The perfect place for the likes of her, in other words. Of course, if her mother knew where she was she would think her pathetic, a strange kind of desperate, indulging in the worst, most maudlin type of self-pity. But she didn’t care. Although it terrified her, she needed the anonymity granted inside a forest with no borders.
Lauren had seen her first moose as a child out camping with her parents. The animal had seemed extraordinary, Mesolithic at first: the breadth of those antlers, the wheezy whoosh of its breath through those snooty nostrils. But then the moose had become as commonplace in her mind as anything unlooked for. Something expected and accepted by her imagination, a shape she knew well enough to sketch in one of her notebooks.
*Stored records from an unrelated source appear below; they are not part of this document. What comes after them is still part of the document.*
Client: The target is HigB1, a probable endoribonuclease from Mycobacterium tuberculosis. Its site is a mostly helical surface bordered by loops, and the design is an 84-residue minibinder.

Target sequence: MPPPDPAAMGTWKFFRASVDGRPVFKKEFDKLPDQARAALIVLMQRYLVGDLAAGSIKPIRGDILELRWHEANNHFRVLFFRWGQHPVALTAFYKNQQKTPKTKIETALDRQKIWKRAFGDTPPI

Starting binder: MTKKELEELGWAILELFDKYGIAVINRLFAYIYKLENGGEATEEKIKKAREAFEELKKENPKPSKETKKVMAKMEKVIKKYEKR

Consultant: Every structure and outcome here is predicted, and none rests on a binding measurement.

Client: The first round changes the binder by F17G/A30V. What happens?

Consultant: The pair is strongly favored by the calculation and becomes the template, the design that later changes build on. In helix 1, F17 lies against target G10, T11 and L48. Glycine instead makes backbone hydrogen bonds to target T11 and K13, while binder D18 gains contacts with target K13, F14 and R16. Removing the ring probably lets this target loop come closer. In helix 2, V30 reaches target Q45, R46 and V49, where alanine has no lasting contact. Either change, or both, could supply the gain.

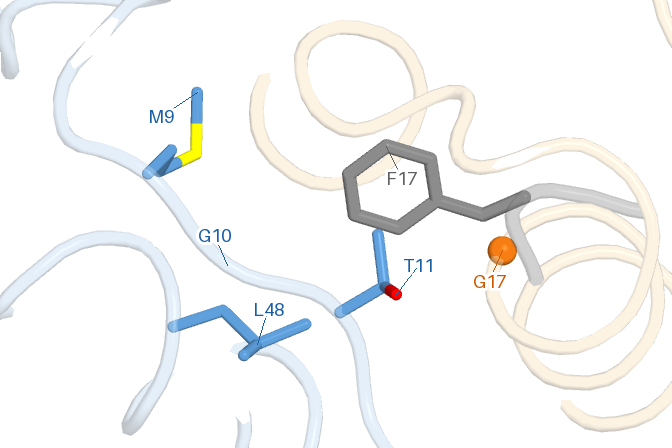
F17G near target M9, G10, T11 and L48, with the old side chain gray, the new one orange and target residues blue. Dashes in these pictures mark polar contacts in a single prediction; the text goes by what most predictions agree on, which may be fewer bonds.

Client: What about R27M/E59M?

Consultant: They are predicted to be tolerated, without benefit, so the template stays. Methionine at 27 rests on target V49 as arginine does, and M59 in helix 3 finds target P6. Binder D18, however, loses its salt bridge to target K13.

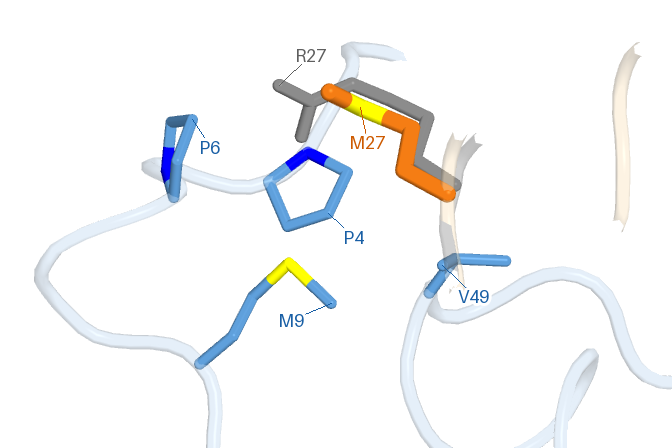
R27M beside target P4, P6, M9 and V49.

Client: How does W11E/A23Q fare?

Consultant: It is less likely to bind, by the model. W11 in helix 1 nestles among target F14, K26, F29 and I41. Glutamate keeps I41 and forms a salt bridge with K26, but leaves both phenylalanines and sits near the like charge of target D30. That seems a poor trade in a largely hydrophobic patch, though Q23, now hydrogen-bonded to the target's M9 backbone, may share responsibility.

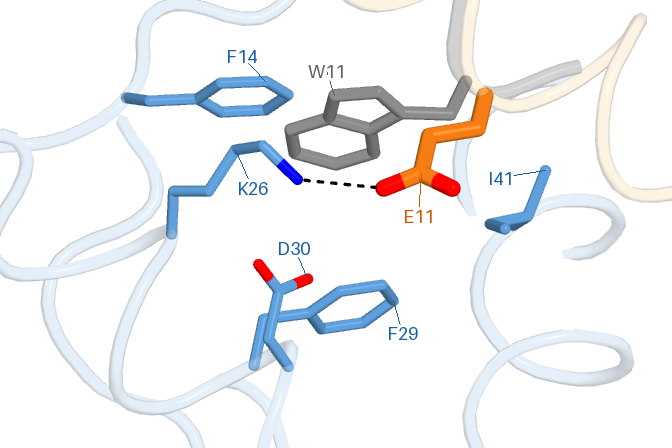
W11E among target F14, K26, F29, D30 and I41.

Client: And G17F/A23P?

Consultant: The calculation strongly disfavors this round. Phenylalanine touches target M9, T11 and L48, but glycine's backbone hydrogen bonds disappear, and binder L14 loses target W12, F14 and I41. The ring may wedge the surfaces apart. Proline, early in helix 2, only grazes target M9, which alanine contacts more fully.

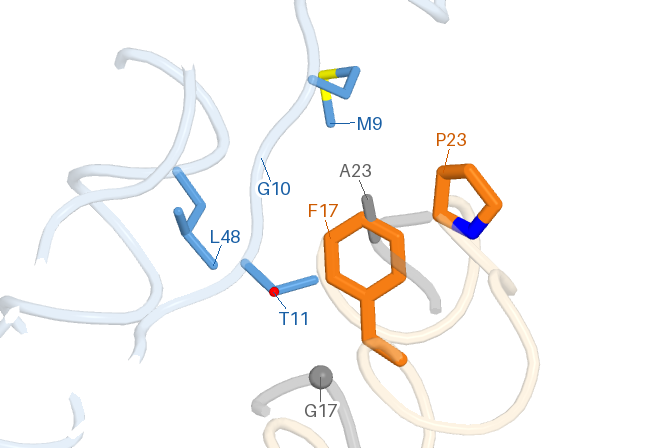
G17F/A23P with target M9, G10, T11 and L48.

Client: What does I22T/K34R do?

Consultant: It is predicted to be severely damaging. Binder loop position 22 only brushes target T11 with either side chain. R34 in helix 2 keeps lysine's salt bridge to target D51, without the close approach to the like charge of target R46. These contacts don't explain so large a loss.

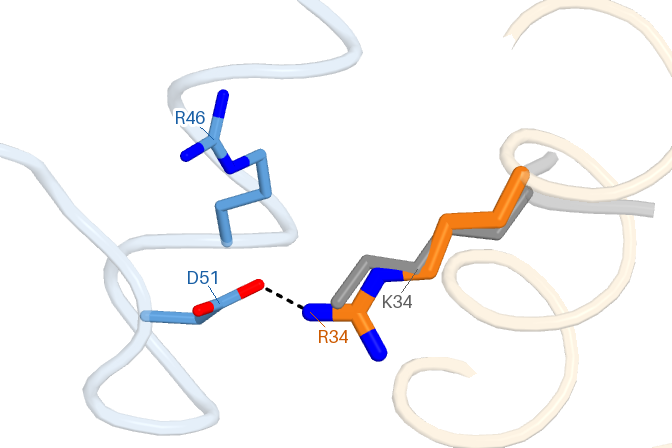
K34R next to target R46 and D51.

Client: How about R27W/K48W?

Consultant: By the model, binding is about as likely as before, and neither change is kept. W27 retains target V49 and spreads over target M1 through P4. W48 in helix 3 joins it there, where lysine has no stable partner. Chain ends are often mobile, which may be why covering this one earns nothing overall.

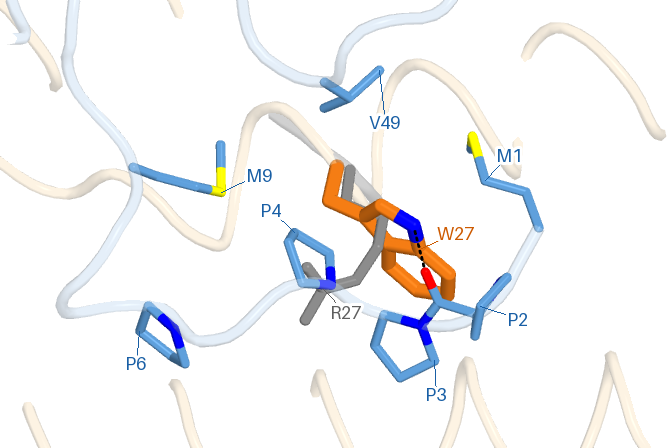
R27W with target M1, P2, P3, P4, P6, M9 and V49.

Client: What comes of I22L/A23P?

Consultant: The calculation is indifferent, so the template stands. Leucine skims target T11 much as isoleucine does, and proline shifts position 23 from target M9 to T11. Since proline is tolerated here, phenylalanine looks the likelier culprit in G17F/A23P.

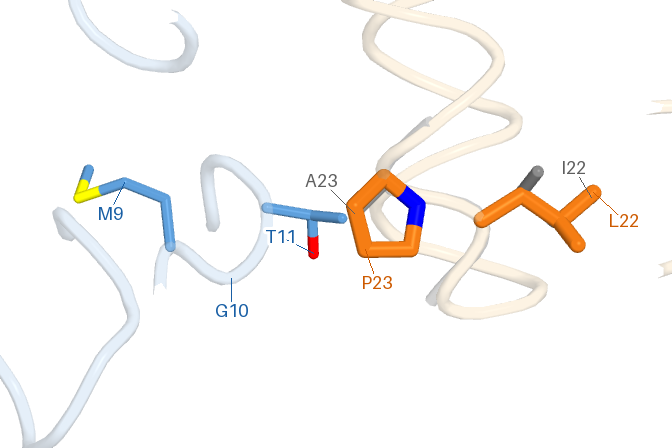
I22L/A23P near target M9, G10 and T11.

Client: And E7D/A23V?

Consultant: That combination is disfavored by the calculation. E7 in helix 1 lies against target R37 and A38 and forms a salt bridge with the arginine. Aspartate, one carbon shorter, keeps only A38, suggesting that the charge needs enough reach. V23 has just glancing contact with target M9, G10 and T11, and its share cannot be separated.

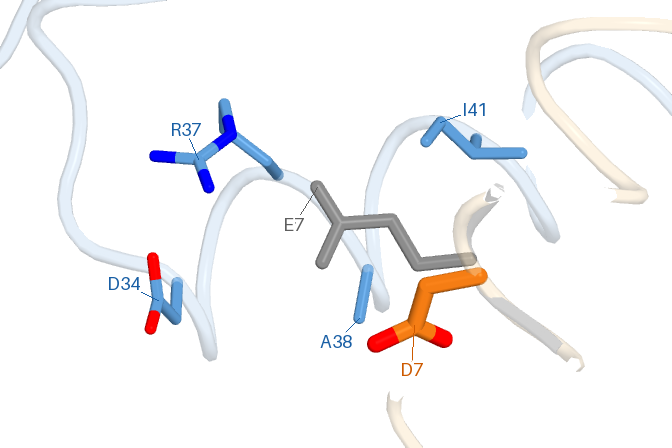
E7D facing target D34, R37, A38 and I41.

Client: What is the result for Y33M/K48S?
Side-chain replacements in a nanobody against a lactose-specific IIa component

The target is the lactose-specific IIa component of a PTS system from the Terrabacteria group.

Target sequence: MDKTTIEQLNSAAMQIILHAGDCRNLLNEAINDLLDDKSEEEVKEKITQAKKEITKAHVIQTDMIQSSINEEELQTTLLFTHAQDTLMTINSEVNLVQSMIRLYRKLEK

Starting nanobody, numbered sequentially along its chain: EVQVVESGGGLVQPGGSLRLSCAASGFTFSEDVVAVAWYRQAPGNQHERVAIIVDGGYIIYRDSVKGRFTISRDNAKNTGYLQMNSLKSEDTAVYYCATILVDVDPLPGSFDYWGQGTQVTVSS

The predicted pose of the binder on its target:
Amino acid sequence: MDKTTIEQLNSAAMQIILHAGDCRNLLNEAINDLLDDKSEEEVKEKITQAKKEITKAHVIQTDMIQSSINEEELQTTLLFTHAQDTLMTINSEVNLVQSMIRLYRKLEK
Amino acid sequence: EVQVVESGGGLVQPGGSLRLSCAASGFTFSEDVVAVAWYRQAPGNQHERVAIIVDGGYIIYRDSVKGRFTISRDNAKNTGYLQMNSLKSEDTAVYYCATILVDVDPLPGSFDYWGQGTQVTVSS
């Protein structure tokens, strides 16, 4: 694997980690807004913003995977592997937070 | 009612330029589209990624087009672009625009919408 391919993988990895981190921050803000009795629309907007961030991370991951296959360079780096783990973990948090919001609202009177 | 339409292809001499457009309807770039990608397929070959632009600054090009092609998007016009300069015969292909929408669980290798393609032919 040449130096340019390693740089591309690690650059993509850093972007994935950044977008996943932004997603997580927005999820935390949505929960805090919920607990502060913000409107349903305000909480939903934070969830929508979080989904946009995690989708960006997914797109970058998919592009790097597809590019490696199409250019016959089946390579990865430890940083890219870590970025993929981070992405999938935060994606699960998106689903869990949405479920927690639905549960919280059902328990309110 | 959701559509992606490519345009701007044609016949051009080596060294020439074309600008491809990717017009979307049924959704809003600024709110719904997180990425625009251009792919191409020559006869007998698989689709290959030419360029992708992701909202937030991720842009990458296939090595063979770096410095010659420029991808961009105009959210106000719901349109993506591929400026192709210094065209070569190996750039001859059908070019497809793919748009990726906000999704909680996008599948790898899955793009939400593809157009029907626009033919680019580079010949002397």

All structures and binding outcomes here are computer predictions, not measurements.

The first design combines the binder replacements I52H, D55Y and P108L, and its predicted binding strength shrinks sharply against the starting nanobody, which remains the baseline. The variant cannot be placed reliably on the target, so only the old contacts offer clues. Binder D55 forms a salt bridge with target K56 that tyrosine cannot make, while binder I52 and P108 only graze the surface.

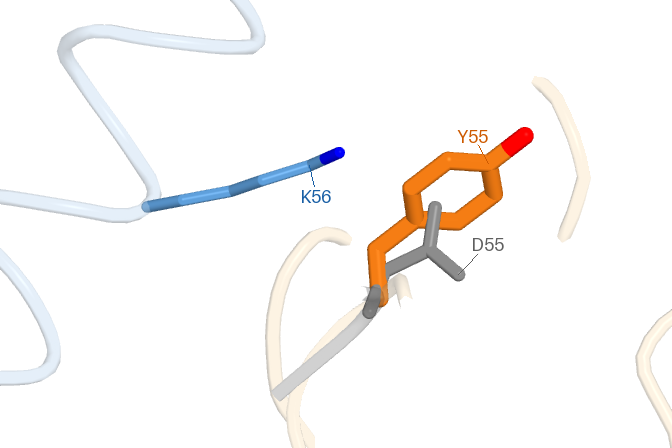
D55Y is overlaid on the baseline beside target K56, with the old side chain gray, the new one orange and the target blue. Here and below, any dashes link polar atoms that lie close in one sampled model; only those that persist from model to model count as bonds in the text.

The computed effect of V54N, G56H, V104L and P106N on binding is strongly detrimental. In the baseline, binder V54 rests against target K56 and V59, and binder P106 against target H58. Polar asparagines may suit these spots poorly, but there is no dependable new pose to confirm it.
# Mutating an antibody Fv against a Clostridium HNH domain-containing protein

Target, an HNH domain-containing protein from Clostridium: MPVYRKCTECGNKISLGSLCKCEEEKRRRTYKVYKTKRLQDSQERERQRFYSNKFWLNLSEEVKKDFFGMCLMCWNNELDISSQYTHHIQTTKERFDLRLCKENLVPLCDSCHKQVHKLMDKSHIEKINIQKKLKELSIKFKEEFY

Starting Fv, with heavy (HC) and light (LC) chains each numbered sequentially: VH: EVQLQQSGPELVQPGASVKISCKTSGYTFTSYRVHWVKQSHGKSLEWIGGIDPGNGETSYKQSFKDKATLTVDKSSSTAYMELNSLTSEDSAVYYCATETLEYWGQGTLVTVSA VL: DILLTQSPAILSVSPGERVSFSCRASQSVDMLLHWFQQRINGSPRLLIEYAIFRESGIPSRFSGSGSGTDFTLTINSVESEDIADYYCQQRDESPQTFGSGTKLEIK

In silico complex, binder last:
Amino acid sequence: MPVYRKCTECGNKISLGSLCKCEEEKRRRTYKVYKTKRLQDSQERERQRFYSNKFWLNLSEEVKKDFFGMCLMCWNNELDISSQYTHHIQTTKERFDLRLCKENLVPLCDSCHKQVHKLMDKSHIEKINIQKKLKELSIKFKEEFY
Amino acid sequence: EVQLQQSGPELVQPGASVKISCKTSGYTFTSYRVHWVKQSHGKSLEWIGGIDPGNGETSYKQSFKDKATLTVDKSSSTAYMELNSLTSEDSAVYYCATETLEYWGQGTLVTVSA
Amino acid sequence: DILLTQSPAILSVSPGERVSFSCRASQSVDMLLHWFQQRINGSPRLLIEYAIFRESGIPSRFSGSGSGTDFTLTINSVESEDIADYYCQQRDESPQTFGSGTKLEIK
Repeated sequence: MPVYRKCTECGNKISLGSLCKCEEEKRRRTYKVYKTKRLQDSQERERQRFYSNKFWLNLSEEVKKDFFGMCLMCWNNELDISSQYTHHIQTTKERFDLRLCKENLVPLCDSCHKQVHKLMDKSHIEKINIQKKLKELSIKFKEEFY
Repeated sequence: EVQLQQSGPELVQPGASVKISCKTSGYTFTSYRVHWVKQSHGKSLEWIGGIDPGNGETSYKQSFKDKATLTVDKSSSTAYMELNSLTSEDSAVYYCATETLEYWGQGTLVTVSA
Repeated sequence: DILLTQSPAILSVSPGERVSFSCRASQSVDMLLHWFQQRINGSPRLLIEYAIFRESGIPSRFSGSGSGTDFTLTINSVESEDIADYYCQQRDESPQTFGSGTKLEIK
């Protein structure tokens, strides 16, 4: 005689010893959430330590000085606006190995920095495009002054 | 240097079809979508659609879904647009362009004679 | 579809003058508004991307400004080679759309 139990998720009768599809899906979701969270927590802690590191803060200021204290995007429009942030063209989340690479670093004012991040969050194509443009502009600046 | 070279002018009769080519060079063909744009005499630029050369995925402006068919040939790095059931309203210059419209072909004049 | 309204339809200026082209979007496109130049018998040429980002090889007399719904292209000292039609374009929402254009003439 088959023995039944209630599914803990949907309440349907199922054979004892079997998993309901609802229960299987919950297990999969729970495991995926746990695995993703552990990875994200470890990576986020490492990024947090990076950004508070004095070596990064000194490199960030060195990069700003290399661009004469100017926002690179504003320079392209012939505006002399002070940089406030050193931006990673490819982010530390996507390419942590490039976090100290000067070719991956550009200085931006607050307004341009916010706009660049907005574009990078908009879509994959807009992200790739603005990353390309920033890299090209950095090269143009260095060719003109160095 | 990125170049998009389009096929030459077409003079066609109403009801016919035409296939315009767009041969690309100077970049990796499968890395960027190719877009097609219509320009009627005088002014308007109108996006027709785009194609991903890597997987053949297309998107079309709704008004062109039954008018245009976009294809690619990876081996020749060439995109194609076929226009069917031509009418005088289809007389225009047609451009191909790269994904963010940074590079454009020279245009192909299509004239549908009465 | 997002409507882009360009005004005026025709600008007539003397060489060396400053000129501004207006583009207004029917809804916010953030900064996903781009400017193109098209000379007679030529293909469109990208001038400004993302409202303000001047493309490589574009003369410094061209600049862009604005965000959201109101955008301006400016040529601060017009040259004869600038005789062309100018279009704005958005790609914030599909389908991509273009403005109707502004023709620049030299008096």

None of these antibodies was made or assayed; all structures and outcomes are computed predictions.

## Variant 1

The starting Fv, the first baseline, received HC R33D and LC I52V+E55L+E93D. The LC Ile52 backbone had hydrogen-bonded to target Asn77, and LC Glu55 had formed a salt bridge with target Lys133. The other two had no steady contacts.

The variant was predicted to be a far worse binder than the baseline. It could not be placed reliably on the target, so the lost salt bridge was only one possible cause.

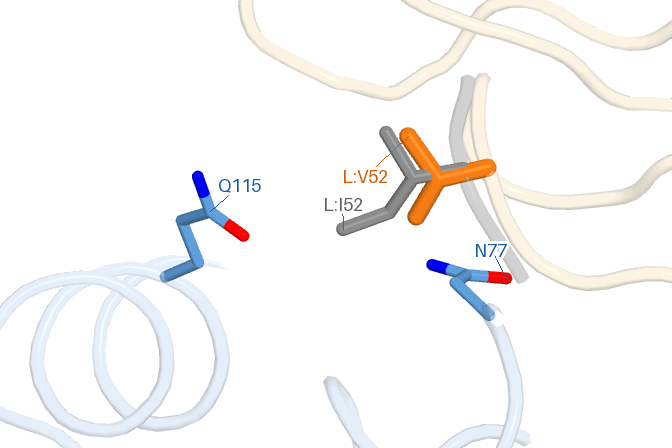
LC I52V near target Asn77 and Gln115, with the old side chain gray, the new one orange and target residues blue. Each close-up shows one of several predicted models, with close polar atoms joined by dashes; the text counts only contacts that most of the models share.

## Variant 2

Its flesh colours were Raw Umber, Burnt Sienna and Vandyke Brown.
Of course, the males were the main event round these parts on account of the antlers. The brochures were all about the elaborate chandelier of the moose’s headdress. But the lady at the lodge had said a sighting of the female, the antler-less moose, was rarer, and that a sighting with a baby in tow, was the rarest of all.
Lauren pulled off to the side of the road, turned the car around to face the road, then waited, the lights pummeling the dark road in front of her. A little further on was another one of those narrow, reedy lakes that looped along either side of the road, but she had a clear enough view of the bend ahead. The car’s headlights touched the surface of the road, making it seem like depth-less black water. If she closed her eyes she might pretend she was at some drive-in in the early days of stepping out with Karl, before everything got so tangled. Except there was no movie showing besides whatever sliver of moon managed to slip out behind that thick swaddling of grey-blue clouds up above. It had been settling over the forest all evening, lowering musky mist and rain. Breathless, expectant, Lauren felt a pressure build in her chest. Surely something would emerge?
She blinked, half-dazzled by her own car lights. Of course, what a fool she was. The lights were too much, too severe. She flicked them off, then almost startled at the thick, oily darkness that fell around the little car. She wiped the sweat on her legs then rolled up the car windows, locked the doors tight. For a moment she imagined her car’s sealed capsule swallowed into the bog of darkness on either side.
It was moving past dusk now–the time of movement between realms–and she listened for the tread of hooves on moss, stately legs picking through the shallow waters of the spruce bogs; looked for a long, sad face appearing suddenly out of the dark veil of trees.